- Chopoqlu Location within Iran
- Coordinates: 37°30′48″N 47°30′57″E﻿ / ﻿37.51333°N 47.51583°E
- Country: Iran
- Province: East Azerbaijan
- County: Torkamanchay
- District: Sowmaeh
- Rural District: Gavineh Rud

Population (2016)
- • Total: 68
- Time zone: UTC+3:30 (IRST)

= Chopoqlu, Torkamanchay =

Village in East Azerbaijan province, Iran

Chopoqlu (چپقلو) (Note: Also romanized as Chapqolu and Chapqolū) is a village in Gavineh Rud Rural District of Sowmaeh District in Torkamanchay County, East Azerbaijan province, Iran.

==Demographics==
===Population===
At the time of the 2006 National Census, the village's population was 79 in 20 households, when it was in Barvanan-e Sharqi Rural District of Torkamanchay District (Note: Renamed the Central District of Torkamanchay County) in Mianeh County.
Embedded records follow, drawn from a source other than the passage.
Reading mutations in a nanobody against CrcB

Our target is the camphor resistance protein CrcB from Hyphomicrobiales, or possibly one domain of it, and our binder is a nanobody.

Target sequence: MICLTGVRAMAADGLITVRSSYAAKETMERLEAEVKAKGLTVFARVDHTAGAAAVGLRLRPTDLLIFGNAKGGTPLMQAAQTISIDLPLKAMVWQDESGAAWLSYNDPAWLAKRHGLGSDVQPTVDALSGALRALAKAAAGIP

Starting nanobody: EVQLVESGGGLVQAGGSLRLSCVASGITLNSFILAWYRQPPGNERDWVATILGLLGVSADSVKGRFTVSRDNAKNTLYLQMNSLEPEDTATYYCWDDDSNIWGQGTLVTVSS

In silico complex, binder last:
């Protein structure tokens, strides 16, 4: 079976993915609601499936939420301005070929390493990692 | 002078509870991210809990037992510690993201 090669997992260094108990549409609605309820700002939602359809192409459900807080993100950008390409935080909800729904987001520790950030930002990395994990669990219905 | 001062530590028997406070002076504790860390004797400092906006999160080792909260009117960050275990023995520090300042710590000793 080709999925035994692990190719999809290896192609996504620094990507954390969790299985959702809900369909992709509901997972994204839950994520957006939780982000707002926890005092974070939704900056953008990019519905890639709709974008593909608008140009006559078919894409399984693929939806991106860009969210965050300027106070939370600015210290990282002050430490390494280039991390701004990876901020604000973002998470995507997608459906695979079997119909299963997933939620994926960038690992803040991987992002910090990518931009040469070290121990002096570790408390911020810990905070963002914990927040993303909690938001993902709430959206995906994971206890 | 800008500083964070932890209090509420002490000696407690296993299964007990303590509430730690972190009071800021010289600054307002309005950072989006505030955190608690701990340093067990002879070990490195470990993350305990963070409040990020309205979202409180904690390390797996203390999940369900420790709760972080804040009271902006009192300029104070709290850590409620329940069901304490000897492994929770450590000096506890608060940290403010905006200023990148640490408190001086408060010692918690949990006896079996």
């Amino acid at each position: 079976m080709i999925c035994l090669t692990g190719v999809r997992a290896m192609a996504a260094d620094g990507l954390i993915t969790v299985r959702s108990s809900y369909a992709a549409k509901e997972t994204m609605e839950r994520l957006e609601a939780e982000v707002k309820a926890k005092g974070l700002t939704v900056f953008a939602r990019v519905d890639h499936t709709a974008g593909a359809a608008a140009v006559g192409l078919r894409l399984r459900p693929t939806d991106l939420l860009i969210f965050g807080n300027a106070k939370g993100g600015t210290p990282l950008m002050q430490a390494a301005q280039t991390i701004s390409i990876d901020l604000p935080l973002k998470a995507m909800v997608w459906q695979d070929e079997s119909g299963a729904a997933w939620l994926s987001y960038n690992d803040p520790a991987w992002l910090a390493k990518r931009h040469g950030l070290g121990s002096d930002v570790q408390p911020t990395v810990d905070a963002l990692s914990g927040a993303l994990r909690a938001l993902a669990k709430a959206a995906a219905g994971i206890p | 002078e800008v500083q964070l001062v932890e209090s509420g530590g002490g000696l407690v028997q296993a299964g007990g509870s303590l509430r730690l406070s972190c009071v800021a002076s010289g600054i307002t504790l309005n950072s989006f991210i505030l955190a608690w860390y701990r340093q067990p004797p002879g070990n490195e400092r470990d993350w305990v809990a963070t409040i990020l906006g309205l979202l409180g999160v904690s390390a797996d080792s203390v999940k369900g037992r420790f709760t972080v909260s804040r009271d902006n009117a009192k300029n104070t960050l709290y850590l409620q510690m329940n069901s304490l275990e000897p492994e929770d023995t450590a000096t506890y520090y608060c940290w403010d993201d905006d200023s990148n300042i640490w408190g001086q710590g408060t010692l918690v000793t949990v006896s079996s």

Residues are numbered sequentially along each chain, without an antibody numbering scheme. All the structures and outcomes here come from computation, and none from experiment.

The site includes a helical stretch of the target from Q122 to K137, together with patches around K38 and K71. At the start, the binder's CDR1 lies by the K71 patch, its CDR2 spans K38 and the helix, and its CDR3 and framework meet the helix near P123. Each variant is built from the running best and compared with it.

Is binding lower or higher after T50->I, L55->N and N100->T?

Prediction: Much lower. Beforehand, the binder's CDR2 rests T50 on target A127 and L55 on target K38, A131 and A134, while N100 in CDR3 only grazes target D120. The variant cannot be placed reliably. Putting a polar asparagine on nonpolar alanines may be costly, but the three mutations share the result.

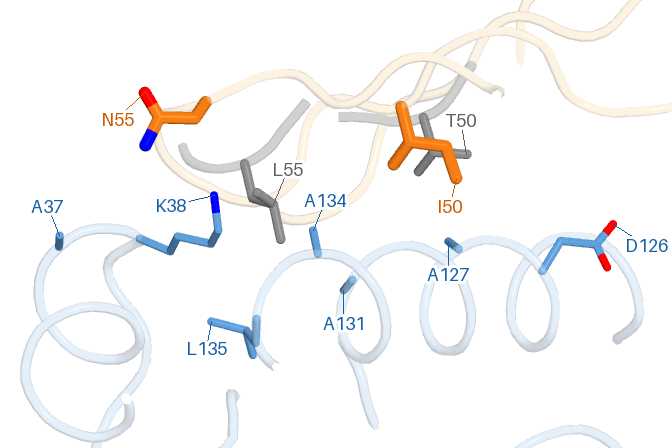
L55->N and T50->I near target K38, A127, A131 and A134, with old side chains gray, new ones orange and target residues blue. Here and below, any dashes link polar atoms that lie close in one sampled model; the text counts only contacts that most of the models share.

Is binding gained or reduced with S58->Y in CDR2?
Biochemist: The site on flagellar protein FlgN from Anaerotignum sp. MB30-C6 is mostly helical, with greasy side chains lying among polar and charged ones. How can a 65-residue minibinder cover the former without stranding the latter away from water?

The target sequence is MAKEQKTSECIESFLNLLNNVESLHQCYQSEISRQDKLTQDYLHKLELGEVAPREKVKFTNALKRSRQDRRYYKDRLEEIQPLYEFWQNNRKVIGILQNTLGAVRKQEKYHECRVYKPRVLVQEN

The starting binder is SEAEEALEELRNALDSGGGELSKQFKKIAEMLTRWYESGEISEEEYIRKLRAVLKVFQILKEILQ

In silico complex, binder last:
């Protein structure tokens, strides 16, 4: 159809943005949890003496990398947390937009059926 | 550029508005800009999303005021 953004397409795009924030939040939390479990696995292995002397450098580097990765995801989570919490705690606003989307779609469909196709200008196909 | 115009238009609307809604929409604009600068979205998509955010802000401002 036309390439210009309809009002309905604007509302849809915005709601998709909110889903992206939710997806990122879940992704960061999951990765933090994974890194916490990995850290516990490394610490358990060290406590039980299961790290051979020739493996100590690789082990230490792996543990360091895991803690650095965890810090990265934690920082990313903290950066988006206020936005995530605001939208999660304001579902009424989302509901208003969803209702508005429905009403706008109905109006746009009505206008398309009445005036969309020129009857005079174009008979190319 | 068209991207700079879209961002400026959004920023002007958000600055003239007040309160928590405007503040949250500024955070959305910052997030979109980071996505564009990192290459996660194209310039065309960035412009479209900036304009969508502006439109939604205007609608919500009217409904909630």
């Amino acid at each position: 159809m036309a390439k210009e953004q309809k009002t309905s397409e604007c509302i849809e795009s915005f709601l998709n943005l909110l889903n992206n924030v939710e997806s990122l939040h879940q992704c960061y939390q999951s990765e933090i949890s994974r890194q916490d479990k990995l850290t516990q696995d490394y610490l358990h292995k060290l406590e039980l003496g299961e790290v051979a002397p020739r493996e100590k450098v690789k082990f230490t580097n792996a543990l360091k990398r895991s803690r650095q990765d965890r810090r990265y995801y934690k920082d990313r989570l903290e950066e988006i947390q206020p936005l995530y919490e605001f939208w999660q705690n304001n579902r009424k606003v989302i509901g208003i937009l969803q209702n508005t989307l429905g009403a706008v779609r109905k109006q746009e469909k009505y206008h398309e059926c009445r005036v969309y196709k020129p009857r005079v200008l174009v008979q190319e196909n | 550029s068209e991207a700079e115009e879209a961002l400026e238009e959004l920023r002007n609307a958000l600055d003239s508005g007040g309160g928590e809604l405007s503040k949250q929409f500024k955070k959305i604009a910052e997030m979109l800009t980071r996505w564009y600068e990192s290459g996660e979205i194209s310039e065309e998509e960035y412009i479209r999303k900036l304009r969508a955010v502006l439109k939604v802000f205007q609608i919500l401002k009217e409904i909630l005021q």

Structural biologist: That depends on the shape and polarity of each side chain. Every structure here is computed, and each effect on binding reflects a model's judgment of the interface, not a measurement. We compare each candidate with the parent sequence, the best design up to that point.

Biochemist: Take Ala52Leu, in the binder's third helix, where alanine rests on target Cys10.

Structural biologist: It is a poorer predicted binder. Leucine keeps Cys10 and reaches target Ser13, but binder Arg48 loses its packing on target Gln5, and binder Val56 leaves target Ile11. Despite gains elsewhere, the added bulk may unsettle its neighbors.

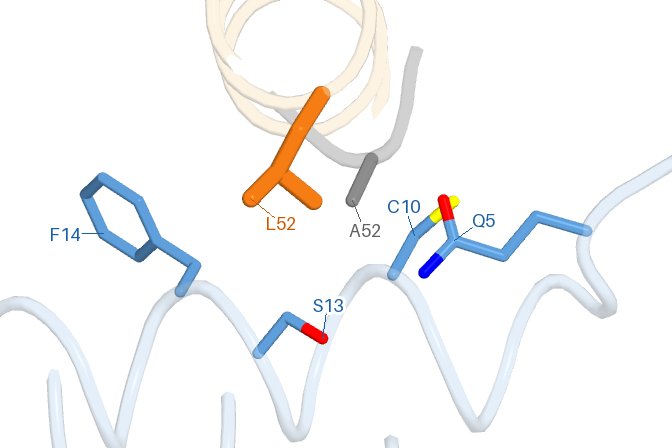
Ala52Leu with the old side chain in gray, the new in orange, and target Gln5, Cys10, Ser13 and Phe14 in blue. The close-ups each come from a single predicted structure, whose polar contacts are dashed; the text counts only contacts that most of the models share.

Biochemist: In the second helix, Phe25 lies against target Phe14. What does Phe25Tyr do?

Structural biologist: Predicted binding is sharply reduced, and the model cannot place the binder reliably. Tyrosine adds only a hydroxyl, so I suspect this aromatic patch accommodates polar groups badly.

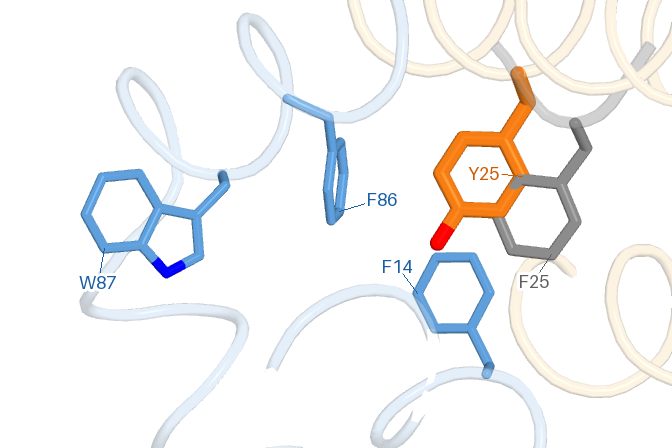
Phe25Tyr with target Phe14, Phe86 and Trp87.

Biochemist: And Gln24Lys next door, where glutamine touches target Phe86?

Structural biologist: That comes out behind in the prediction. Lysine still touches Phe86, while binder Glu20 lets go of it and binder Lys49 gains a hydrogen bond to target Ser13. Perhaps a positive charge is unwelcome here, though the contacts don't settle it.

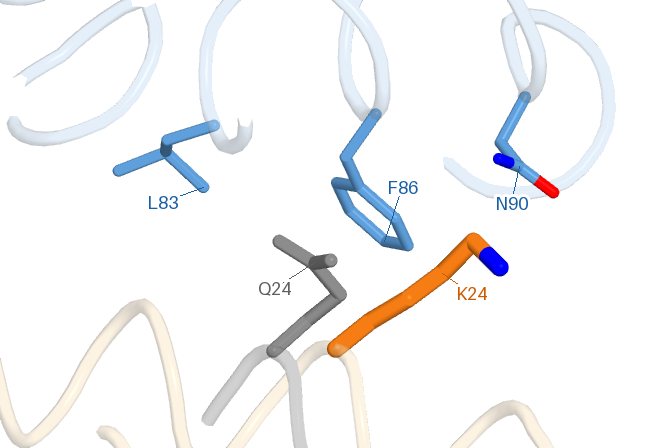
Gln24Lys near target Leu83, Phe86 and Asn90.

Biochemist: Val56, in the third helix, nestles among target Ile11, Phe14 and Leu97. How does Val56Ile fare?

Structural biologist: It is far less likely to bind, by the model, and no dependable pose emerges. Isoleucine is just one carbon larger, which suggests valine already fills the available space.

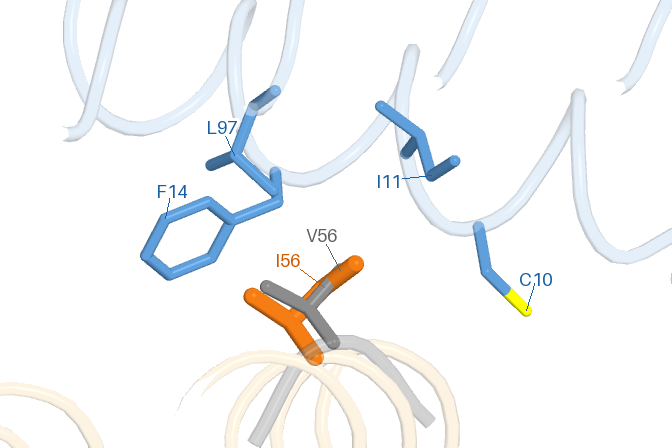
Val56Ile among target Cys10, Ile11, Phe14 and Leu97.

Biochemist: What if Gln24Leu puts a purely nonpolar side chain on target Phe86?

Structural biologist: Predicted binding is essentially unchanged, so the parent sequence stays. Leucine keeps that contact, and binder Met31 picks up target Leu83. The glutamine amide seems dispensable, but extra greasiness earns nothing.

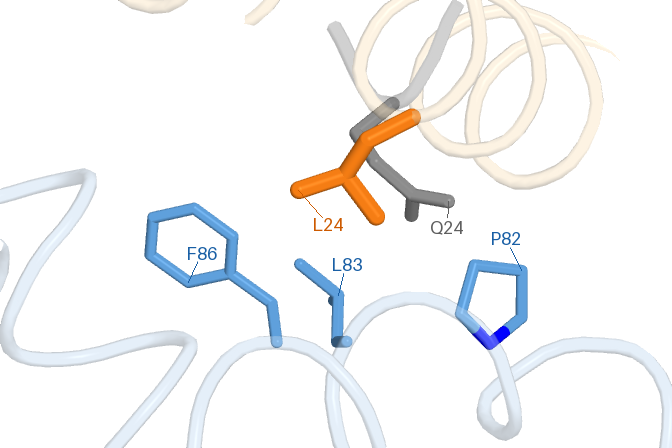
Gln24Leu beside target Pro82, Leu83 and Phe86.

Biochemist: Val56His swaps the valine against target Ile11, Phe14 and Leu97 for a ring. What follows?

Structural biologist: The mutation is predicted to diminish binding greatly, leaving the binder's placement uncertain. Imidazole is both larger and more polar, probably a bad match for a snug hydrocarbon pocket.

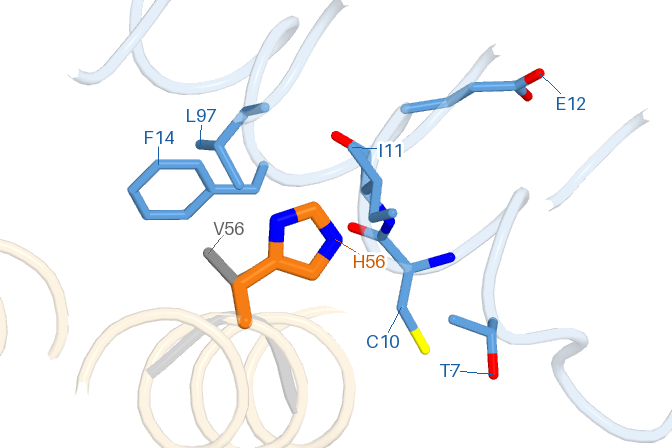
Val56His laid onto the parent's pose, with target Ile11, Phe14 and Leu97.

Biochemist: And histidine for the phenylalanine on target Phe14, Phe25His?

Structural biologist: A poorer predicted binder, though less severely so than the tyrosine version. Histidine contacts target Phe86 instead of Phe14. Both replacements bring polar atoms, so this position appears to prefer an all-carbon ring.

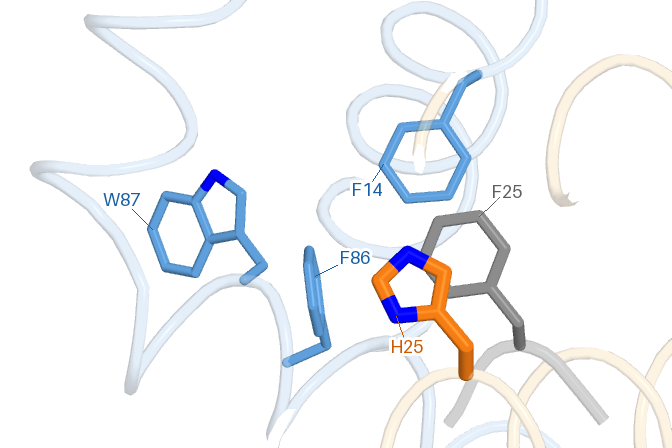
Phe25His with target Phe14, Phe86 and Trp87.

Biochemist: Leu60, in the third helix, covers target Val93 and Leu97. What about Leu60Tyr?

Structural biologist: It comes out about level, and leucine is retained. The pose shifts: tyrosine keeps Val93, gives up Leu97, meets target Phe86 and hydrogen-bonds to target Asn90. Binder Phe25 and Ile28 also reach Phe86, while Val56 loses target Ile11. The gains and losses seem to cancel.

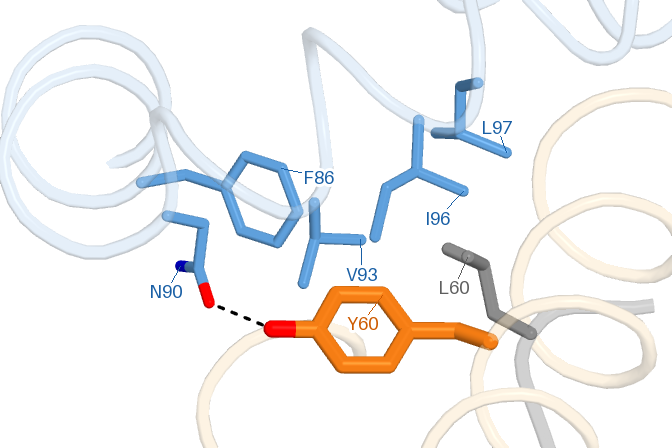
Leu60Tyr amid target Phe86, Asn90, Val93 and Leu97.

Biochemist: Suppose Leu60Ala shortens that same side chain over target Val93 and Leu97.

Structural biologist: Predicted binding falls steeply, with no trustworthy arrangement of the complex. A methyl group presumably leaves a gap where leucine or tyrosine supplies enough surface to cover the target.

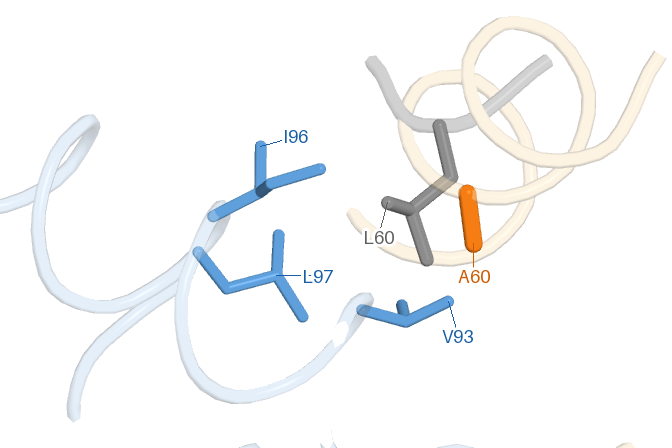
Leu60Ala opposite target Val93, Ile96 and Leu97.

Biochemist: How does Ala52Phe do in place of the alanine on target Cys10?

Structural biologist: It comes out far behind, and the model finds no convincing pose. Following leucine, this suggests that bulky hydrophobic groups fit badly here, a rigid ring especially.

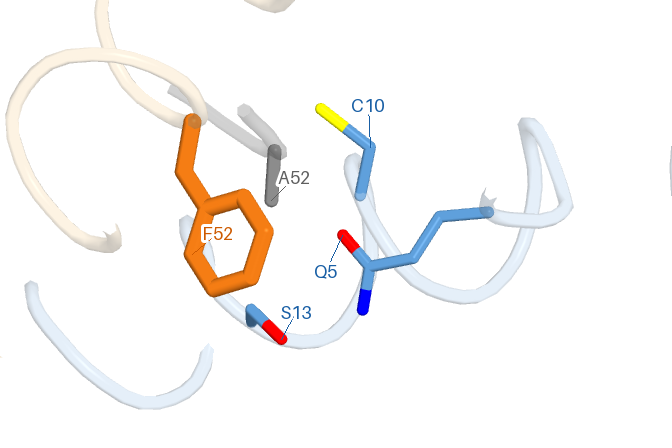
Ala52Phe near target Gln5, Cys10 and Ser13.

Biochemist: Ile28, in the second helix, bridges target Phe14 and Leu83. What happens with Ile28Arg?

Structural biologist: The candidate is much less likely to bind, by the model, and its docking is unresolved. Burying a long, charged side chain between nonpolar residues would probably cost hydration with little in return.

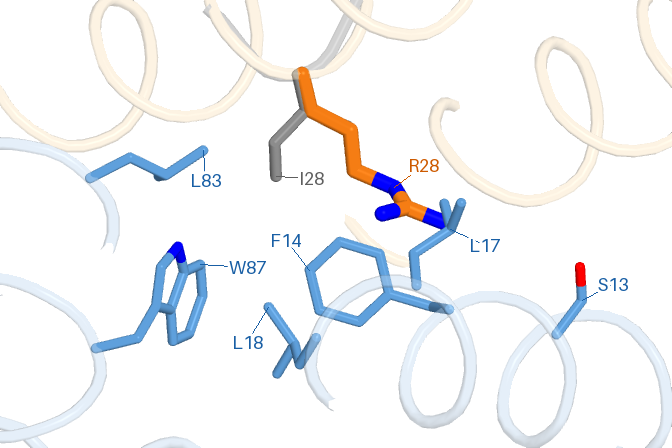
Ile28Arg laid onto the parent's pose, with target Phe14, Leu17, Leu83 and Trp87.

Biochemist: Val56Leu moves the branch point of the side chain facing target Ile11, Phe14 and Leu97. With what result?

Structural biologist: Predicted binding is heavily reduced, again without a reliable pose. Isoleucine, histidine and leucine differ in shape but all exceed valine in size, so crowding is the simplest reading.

The following census in 2011 counted 20 people in seven households. The 2016 census measured the population of the village as 68 people in 24 households.

In 2024, the district was separated from the county in the establishment of Torkamanchay County and renamed the Central District. Chopoqlu was transferred to Gavineh Rud Rural District created in the new Sowmaeh District.